[Records from a data source]
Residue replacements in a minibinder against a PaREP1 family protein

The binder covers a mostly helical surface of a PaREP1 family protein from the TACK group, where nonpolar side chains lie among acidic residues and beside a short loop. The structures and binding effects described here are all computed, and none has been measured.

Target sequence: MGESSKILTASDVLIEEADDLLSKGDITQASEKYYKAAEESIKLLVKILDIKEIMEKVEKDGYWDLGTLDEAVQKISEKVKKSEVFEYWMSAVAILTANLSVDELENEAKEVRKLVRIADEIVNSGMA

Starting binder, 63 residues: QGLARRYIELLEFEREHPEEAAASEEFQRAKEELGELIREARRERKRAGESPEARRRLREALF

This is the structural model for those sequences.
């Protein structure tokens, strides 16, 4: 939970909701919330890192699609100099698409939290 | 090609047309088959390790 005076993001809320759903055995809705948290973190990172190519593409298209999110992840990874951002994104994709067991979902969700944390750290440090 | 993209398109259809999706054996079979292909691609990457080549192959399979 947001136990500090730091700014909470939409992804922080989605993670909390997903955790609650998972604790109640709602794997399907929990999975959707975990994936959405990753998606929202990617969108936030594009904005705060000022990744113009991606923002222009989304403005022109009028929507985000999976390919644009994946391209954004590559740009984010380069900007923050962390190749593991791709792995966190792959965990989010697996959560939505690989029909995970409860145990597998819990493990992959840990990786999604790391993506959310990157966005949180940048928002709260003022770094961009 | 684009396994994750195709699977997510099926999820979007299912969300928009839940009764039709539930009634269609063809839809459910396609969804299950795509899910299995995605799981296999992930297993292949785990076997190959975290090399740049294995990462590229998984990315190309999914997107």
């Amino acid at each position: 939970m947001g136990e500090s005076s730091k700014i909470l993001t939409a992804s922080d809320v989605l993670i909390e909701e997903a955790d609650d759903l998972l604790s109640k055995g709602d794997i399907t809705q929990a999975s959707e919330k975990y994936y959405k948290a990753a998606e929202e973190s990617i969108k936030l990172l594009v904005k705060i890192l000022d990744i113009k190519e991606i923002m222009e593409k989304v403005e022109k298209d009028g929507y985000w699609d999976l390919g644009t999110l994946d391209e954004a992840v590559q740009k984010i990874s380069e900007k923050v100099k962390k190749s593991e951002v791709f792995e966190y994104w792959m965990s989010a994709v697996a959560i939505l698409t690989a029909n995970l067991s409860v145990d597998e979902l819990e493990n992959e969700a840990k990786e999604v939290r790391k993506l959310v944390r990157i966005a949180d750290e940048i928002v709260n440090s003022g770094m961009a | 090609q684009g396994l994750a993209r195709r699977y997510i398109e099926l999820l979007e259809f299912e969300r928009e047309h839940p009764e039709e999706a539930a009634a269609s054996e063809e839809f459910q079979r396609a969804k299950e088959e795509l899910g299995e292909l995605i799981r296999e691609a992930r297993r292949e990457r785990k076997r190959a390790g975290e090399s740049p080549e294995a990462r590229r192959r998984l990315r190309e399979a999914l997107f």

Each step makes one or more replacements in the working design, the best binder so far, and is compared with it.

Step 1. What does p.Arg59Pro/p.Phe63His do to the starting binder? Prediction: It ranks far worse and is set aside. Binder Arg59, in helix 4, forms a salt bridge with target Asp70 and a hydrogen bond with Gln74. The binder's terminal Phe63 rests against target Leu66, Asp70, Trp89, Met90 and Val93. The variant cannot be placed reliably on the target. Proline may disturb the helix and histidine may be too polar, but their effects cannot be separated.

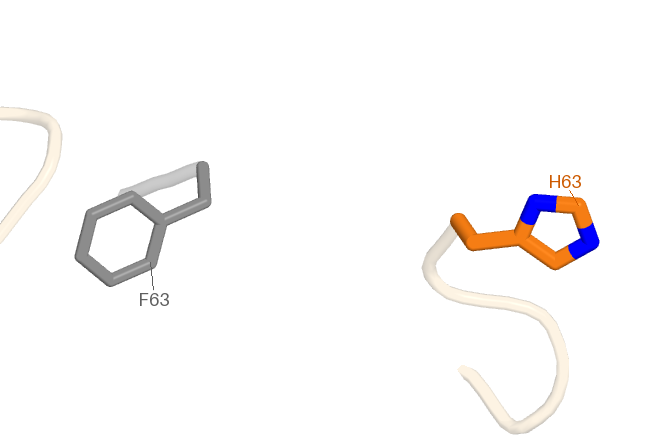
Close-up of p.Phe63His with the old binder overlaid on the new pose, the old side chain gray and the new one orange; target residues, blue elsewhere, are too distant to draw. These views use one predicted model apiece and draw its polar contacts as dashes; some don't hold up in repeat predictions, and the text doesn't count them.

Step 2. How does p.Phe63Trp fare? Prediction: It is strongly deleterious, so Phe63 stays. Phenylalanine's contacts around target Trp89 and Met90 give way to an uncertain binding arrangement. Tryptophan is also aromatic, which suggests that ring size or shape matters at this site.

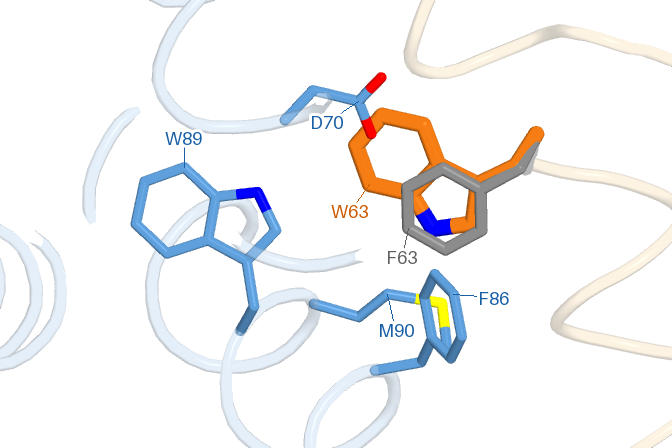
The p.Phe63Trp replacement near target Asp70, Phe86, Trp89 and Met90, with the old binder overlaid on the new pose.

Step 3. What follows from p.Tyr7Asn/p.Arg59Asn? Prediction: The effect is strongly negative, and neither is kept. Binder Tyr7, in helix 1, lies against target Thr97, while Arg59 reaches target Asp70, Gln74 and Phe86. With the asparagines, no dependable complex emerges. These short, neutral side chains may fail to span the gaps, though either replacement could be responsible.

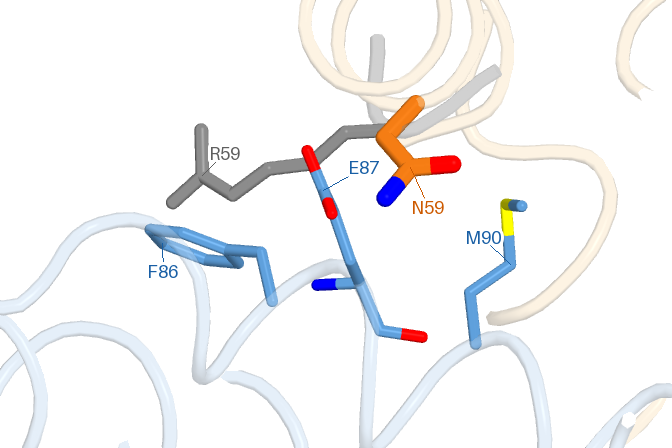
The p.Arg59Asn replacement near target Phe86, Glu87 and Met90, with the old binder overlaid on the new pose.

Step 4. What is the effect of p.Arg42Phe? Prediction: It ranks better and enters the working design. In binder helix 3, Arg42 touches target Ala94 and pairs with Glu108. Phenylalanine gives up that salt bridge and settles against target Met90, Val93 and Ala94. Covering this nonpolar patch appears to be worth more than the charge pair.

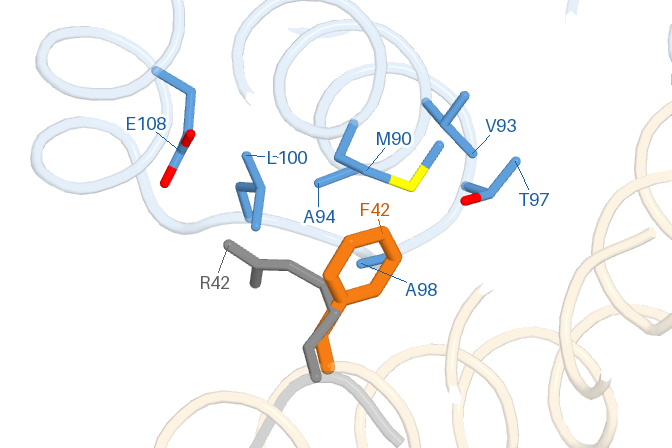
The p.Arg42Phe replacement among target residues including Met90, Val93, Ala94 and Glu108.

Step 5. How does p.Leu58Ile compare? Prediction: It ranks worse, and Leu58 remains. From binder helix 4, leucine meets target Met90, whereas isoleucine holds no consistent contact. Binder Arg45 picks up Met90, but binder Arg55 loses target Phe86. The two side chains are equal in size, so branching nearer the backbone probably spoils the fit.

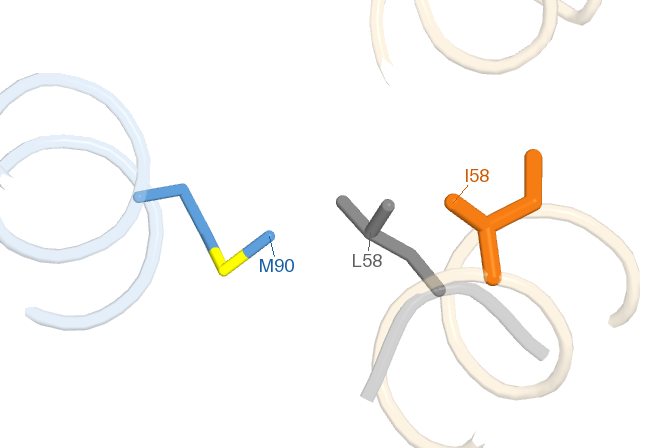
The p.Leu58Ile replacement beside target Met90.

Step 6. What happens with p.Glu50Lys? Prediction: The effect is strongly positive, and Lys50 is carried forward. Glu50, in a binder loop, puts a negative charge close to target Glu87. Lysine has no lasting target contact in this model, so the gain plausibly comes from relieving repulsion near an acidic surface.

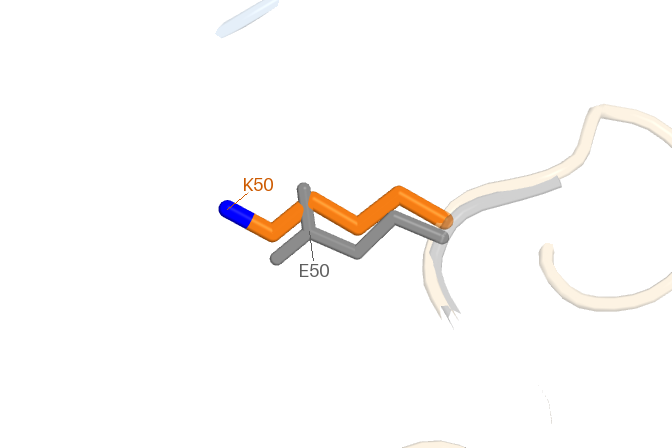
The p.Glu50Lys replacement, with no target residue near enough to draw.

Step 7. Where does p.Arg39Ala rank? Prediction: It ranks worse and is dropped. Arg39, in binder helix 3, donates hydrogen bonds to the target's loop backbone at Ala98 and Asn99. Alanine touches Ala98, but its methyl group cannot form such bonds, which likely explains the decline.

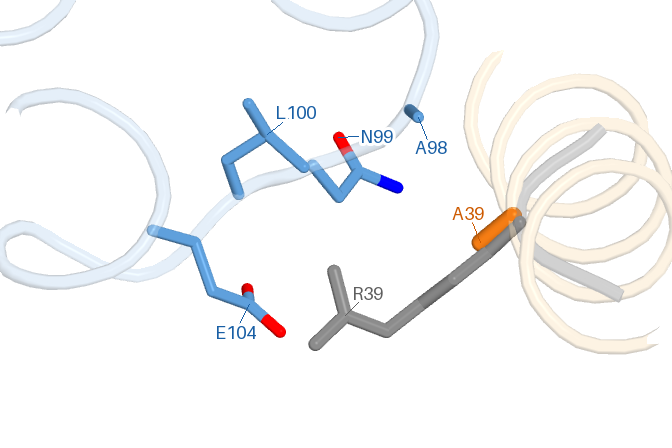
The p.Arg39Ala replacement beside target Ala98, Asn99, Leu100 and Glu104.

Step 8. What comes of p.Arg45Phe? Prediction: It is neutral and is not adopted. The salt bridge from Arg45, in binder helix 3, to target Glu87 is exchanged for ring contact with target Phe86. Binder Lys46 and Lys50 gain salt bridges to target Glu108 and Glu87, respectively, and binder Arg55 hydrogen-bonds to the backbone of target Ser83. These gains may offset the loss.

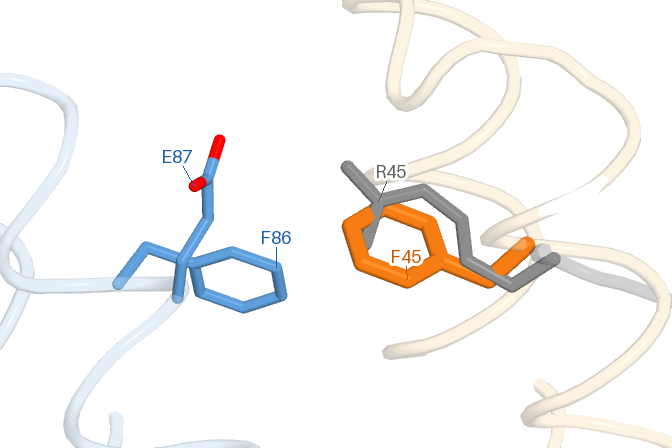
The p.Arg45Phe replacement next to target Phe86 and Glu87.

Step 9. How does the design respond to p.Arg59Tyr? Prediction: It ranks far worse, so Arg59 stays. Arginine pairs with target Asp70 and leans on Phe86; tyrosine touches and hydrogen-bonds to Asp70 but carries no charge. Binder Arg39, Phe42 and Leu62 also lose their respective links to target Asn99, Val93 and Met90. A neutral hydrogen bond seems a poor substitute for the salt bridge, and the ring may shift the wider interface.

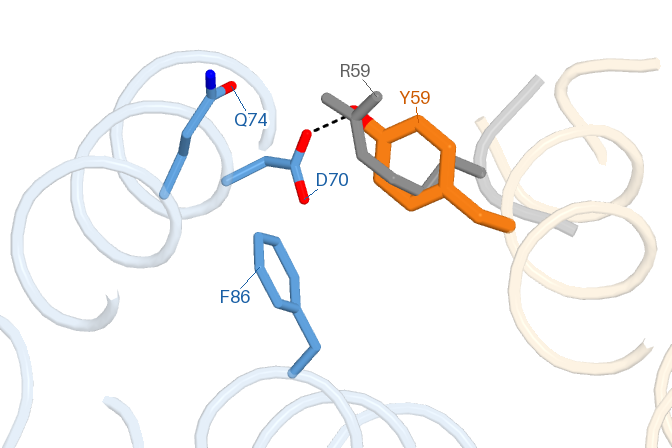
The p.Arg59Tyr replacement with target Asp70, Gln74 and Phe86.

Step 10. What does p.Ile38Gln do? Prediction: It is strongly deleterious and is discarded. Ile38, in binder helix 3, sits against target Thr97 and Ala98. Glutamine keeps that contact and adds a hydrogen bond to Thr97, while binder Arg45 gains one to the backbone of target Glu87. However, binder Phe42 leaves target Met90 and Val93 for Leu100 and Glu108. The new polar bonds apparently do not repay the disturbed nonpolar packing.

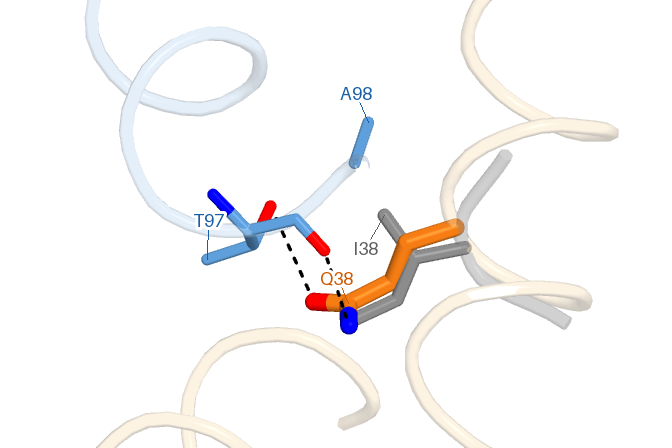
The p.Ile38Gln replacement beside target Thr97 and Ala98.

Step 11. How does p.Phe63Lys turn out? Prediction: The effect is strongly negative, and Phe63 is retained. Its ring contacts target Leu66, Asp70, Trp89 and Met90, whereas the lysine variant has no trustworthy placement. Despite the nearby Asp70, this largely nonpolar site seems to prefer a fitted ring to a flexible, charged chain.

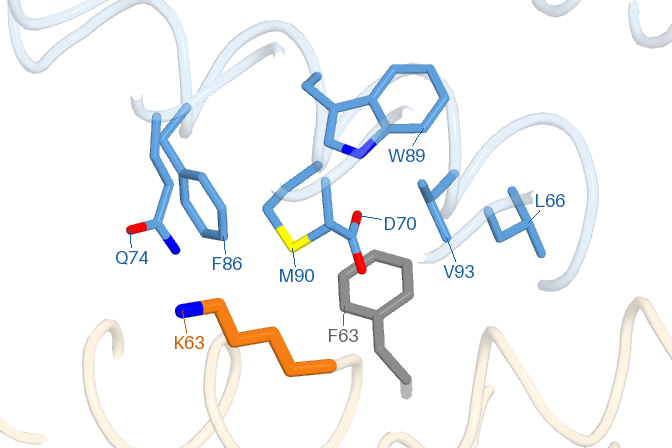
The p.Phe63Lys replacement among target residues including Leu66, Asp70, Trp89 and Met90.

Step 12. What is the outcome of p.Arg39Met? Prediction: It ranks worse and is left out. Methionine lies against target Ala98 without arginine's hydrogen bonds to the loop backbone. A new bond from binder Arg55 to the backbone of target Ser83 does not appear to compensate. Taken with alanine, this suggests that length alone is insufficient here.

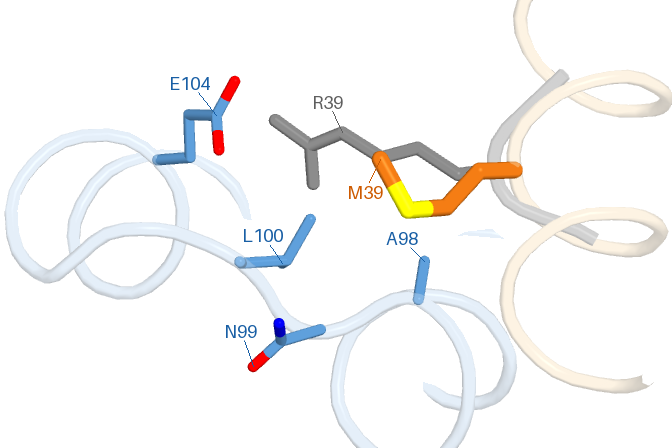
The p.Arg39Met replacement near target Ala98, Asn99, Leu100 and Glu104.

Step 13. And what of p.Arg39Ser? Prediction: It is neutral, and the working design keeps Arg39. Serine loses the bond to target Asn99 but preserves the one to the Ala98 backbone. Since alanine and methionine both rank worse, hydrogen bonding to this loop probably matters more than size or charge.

● **Exercise objective**
For this exercise, reproduce exactly the lines of the records above from the one with "The p.Ile38Gln replacement" up to and including the one with "The p.Phe63Lys replacement", without pictures.

● **Response**
The p.Ile38Gln replacement beside target Thr97 and Ala98.

Step 11. How does p.Phe63Lys turn out? Prediction: The effect is strongly negative, and Phe63 is retained. Its ring contacts target Leu66, Asp70, Trp89 and Met90, whereas the lysine variant has no trustworthy placement. Despite the nearby Asp70, this largely nonpolar site seems to prefer a fitted ring to a flexible, charged chain.

The p.Phe63Lys replacement among target residues including Leu66, Asp70, Trp89 and Met90.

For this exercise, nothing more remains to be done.